- [Brief] Say how many lines below hold the word "strands"; give the number by itself.

[Extracted data entries]
+ + + +

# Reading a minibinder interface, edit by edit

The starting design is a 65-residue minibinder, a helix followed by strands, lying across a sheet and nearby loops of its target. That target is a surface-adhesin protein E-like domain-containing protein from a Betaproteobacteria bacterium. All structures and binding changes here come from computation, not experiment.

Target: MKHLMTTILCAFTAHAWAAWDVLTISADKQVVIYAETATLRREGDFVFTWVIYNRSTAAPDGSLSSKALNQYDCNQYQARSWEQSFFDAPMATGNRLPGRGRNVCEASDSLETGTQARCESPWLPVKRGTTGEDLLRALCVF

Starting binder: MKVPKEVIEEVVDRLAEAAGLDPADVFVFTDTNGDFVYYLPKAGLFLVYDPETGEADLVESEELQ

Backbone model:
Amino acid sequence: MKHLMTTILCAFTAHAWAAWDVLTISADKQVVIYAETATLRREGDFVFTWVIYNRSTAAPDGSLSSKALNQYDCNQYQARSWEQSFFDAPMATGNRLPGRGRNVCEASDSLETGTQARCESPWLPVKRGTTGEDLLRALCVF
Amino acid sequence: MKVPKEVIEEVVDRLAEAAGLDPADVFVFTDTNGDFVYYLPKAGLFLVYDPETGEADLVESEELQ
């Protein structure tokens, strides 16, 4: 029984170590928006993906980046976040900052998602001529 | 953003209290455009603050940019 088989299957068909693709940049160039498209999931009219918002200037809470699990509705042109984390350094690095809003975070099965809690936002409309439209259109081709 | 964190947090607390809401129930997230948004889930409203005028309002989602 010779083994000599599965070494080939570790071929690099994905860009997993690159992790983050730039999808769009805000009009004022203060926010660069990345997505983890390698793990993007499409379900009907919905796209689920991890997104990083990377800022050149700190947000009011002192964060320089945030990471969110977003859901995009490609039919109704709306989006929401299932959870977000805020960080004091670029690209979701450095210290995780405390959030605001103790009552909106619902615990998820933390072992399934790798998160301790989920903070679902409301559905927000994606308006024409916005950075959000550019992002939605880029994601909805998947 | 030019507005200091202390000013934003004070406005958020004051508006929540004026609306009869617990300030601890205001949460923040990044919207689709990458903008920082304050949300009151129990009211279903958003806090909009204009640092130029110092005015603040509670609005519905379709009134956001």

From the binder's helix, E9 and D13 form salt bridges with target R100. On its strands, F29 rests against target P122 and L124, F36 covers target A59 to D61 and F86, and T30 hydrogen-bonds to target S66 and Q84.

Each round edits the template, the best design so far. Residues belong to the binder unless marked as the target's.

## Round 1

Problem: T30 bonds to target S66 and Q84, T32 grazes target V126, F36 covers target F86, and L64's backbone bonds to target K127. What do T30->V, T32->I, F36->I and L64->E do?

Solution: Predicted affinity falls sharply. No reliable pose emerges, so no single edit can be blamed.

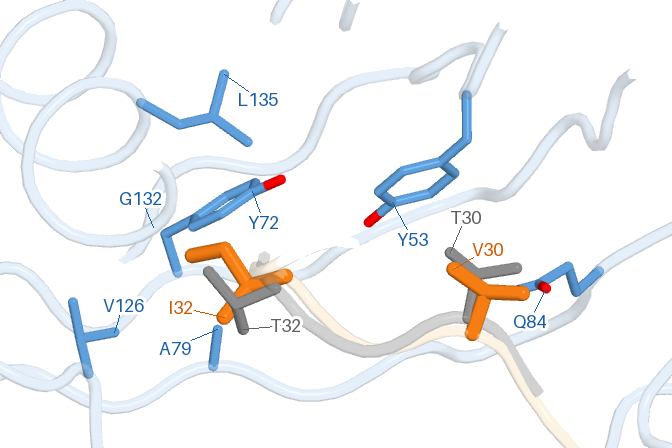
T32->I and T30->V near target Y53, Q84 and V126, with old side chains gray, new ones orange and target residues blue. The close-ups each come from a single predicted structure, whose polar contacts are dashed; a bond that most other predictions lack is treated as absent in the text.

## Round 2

+ + + +

- [Answer below] 2